What to do — Count how many lines of the data include "terminal". The answer is that number and nothing else.
*** Opening Information supplied ***
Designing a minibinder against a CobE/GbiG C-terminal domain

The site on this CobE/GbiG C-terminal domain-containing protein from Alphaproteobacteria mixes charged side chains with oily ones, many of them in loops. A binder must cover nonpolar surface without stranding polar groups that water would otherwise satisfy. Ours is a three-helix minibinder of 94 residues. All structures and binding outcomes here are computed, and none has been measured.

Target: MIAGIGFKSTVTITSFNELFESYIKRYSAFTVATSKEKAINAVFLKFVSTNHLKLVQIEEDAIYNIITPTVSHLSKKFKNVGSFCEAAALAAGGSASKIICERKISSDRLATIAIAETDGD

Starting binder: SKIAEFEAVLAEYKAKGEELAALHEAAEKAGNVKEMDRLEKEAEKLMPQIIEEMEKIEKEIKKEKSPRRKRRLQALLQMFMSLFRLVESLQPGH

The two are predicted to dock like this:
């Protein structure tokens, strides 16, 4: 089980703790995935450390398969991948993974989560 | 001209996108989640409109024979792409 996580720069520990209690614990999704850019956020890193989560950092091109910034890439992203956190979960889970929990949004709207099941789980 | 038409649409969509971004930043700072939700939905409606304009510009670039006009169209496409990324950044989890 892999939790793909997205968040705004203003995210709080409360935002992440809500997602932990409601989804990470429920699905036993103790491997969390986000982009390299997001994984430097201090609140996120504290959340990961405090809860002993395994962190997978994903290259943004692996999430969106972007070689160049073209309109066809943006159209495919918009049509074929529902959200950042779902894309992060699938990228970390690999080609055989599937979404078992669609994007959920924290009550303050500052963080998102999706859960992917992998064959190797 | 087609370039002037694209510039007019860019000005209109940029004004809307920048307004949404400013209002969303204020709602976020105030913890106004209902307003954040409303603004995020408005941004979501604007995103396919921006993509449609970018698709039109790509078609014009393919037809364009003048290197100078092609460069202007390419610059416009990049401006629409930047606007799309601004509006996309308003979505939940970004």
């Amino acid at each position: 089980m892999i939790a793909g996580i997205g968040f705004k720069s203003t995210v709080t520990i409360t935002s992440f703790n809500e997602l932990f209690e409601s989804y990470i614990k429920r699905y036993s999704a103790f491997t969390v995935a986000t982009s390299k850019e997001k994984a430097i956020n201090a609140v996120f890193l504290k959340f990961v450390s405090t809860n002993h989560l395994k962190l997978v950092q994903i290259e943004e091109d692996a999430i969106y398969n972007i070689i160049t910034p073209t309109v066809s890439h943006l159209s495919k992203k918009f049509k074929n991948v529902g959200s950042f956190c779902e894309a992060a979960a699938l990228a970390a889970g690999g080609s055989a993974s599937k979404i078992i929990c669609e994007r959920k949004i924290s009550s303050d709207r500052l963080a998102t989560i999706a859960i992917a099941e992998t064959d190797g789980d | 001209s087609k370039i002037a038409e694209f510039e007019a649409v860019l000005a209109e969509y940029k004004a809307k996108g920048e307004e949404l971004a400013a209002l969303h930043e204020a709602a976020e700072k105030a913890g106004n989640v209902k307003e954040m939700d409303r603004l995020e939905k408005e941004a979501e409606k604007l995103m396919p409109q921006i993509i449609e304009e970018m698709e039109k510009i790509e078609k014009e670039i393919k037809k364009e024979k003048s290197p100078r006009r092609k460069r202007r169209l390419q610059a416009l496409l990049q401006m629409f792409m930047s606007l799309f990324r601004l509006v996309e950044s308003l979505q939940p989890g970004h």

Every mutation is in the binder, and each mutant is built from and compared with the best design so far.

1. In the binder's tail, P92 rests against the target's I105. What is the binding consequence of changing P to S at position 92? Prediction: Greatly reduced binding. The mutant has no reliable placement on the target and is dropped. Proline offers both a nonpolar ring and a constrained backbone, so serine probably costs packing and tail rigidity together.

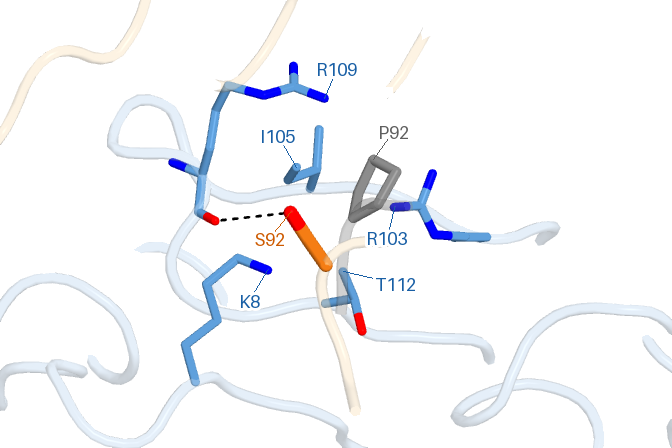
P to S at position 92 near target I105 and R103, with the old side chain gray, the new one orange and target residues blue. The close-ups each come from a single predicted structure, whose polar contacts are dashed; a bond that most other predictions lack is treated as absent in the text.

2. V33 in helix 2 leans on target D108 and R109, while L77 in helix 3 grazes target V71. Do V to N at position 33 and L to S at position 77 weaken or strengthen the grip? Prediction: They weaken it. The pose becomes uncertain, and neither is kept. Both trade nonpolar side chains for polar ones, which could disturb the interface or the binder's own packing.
*** Closing Information supplied ***
*** Opening Information supplied ***
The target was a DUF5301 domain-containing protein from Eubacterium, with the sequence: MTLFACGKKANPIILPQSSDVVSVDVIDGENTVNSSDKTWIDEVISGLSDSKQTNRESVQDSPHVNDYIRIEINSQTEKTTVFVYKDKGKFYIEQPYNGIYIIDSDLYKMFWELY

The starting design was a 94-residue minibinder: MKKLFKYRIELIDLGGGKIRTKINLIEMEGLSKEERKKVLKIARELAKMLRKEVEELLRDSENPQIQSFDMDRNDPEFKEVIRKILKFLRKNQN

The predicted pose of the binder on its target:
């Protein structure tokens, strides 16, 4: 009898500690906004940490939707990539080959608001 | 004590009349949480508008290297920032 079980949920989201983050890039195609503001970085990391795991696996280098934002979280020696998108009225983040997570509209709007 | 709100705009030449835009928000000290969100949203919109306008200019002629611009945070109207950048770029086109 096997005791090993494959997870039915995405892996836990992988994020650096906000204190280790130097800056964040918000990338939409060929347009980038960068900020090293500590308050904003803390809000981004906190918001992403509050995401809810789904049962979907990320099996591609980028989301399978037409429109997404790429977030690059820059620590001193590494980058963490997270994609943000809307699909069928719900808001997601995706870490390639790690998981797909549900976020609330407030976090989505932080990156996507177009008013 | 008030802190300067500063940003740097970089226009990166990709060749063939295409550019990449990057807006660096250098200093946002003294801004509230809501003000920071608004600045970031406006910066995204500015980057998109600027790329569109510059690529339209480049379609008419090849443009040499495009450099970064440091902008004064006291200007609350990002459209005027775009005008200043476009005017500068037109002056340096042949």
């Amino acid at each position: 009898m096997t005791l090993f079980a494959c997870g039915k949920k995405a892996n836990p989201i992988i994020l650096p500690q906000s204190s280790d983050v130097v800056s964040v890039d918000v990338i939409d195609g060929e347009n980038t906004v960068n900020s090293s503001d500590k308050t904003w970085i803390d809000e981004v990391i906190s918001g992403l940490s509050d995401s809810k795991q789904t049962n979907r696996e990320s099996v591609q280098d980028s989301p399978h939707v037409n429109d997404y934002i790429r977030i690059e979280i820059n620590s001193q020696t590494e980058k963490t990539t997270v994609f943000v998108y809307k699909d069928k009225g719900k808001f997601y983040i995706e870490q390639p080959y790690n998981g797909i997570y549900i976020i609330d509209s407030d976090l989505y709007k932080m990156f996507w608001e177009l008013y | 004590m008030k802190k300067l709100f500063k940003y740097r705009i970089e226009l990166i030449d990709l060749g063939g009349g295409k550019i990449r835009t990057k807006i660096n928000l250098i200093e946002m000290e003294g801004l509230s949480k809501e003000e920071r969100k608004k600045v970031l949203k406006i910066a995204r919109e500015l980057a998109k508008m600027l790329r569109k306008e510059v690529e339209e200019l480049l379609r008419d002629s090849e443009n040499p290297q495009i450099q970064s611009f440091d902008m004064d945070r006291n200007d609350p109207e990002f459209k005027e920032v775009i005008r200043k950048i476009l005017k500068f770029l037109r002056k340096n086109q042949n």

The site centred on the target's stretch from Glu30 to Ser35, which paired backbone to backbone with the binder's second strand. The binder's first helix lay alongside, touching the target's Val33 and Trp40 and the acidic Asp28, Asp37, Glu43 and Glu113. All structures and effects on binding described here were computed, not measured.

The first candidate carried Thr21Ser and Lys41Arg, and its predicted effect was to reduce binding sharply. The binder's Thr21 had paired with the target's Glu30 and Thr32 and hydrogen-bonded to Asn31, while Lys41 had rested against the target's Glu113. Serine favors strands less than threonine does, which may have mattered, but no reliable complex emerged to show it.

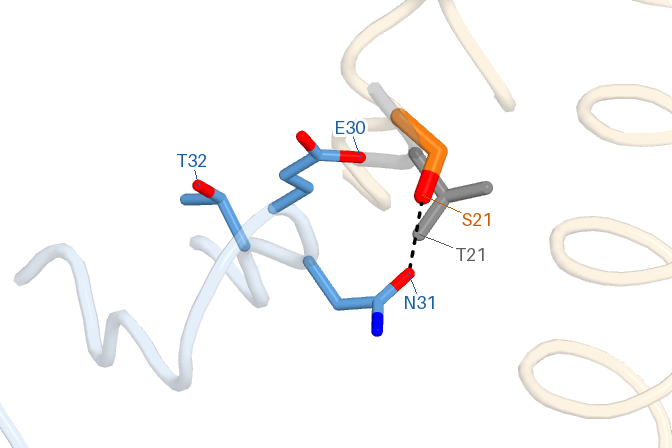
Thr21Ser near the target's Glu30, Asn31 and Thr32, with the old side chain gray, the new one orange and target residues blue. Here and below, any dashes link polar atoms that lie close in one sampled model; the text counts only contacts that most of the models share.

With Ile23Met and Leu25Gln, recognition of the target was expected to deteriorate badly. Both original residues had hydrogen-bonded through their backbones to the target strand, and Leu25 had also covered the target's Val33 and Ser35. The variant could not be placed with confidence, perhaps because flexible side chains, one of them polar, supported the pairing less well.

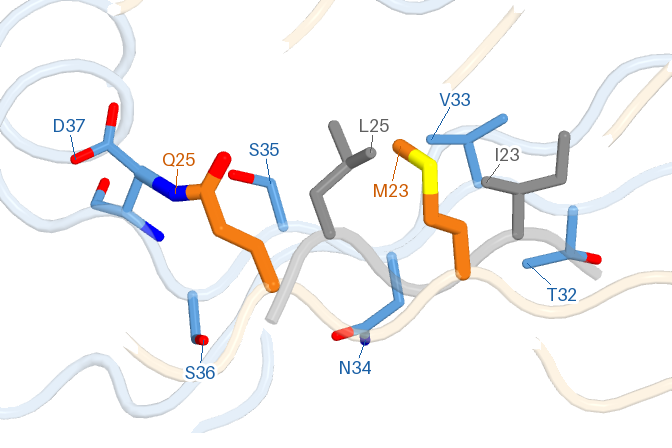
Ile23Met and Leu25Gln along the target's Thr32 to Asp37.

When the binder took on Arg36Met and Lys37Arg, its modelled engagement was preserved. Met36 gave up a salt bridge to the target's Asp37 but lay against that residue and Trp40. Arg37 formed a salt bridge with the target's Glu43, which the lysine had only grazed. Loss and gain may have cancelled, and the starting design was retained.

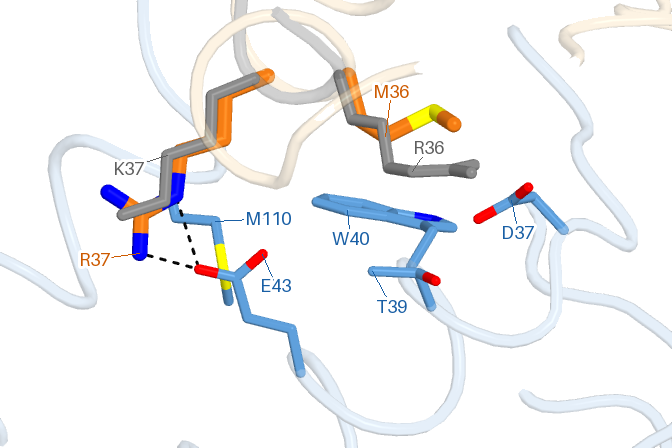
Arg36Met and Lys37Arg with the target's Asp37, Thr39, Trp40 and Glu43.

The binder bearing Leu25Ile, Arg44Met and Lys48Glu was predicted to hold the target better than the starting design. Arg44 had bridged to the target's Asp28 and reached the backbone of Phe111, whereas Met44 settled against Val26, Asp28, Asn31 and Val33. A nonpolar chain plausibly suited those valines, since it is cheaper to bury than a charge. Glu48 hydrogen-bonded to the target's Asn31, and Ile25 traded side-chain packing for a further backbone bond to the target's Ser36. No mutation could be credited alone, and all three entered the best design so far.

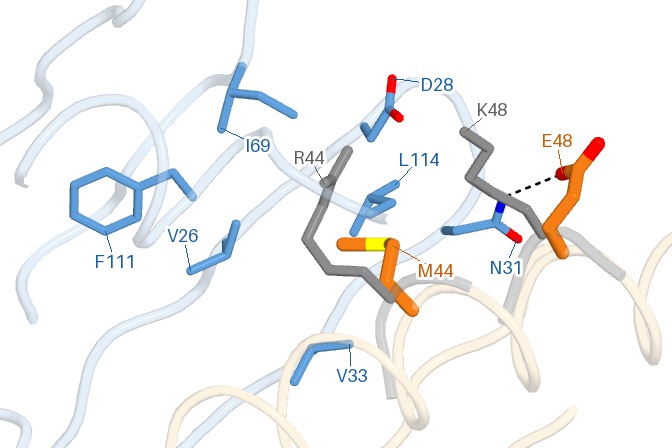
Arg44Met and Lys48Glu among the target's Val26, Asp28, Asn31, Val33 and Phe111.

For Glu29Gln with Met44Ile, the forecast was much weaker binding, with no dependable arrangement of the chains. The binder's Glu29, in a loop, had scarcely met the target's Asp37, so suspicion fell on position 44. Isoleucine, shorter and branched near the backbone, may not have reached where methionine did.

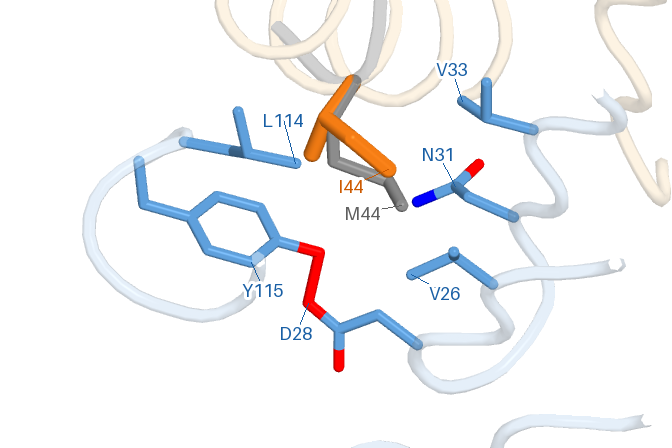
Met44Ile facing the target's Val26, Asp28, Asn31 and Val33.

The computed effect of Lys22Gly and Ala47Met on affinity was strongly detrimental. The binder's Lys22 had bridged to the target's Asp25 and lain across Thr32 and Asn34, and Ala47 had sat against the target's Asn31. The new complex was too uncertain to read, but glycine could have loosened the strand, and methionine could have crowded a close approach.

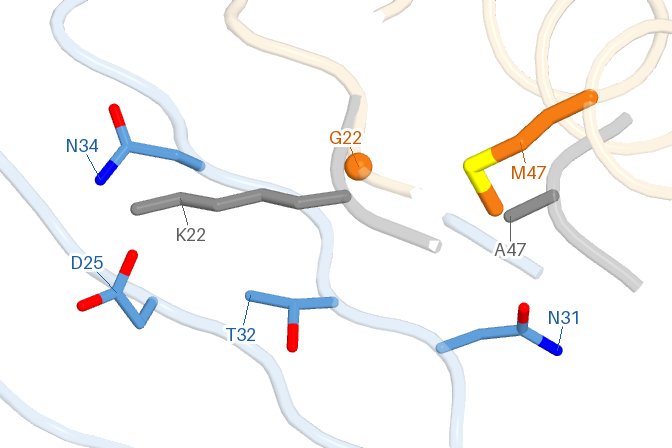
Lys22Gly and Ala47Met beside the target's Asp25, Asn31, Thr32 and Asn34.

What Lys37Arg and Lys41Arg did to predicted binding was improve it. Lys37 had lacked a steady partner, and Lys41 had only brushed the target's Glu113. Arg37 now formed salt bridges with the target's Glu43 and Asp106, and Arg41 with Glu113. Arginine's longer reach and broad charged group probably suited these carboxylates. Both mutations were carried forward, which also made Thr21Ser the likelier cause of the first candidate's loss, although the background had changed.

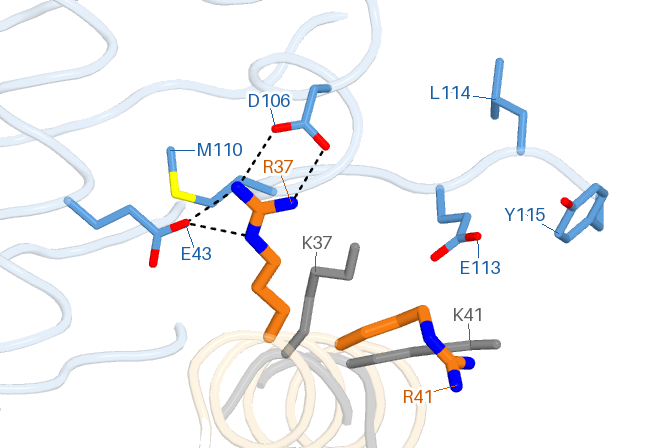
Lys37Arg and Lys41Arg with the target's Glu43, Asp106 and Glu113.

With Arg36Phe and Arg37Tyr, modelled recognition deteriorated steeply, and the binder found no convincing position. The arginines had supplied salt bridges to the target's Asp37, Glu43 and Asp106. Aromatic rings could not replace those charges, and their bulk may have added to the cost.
*** Closing Information supplied ***
Answer section — 2